### What the task asks
Scan the records for the string "pose"; copy each line where it occurs.

(Records from a dataset)
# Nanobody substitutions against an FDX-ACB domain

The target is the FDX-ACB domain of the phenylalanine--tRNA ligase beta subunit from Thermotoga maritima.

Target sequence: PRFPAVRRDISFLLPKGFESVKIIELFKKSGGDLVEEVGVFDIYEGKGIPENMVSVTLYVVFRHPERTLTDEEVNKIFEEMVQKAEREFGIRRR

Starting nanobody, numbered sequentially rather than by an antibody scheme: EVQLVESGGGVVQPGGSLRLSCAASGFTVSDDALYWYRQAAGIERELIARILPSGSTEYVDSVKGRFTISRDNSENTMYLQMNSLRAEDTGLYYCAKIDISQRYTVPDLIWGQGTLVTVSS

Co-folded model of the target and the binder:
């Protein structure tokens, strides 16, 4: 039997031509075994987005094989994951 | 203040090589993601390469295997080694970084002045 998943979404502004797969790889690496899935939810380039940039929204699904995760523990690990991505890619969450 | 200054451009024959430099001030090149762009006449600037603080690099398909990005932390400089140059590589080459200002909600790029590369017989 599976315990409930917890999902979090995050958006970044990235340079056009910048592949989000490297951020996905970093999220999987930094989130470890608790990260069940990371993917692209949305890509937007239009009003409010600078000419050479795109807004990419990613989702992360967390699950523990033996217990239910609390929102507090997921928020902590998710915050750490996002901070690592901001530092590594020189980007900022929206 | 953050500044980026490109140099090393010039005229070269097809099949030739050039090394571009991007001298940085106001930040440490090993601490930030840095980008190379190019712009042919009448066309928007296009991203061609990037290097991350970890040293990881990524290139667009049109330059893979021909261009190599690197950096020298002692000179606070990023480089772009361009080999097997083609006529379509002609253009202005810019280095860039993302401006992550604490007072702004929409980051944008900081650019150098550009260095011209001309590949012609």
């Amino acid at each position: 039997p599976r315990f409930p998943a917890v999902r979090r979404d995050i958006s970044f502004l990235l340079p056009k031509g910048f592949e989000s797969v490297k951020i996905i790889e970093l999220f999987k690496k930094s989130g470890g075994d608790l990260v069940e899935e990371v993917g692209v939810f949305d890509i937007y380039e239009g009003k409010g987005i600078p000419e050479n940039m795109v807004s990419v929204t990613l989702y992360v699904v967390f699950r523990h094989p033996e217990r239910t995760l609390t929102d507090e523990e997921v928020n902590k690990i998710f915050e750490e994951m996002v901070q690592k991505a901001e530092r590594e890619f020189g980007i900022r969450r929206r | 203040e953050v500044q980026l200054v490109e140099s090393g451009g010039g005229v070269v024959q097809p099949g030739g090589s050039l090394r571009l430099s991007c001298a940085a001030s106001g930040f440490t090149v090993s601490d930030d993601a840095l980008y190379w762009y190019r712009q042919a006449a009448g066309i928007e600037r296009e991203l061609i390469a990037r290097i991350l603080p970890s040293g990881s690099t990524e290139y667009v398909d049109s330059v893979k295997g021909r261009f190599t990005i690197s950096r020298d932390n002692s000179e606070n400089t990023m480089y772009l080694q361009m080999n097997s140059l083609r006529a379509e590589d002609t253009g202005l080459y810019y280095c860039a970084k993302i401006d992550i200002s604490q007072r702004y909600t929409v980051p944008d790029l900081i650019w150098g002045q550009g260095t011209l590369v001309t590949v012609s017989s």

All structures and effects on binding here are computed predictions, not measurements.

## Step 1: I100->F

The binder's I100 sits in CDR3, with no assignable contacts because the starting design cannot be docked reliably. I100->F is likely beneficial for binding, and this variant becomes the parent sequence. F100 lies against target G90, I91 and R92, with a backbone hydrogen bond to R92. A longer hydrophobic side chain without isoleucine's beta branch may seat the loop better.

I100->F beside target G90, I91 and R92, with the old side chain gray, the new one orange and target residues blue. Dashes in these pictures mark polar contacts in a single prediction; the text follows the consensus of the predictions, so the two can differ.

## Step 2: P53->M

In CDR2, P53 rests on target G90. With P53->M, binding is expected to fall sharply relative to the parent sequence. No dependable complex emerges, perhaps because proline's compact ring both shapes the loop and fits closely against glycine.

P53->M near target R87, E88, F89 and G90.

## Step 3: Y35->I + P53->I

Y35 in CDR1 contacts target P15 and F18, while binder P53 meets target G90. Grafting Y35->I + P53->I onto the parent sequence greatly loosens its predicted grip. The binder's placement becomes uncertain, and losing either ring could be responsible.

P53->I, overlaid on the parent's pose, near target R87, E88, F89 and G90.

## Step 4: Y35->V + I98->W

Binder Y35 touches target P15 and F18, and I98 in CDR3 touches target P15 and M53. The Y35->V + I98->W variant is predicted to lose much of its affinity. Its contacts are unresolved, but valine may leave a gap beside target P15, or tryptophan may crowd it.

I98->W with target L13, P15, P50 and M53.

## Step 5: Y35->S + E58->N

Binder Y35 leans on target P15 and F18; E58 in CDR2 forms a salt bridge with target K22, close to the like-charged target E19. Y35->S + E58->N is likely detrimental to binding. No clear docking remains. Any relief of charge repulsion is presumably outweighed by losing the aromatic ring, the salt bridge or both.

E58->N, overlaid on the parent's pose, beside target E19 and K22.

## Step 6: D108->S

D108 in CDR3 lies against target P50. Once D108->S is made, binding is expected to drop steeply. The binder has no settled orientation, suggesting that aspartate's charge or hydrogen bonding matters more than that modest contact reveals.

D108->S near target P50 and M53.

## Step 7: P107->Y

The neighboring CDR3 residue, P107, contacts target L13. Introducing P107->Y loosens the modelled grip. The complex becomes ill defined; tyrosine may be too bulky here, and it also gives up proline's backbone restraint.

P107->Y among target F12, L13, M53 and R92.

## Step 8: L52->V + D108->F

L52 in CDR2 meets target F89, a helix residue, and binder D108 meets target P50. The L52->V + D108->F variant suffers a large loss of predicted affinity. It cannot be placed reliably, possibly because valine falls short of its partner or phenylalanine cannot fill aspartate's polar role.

### Result for this exercise
P53->I, overlaid on the parent's pose, near target R87, E88, F89 and G90.
E58->N, overlaid on the parent's pose, beside target E19 and K22.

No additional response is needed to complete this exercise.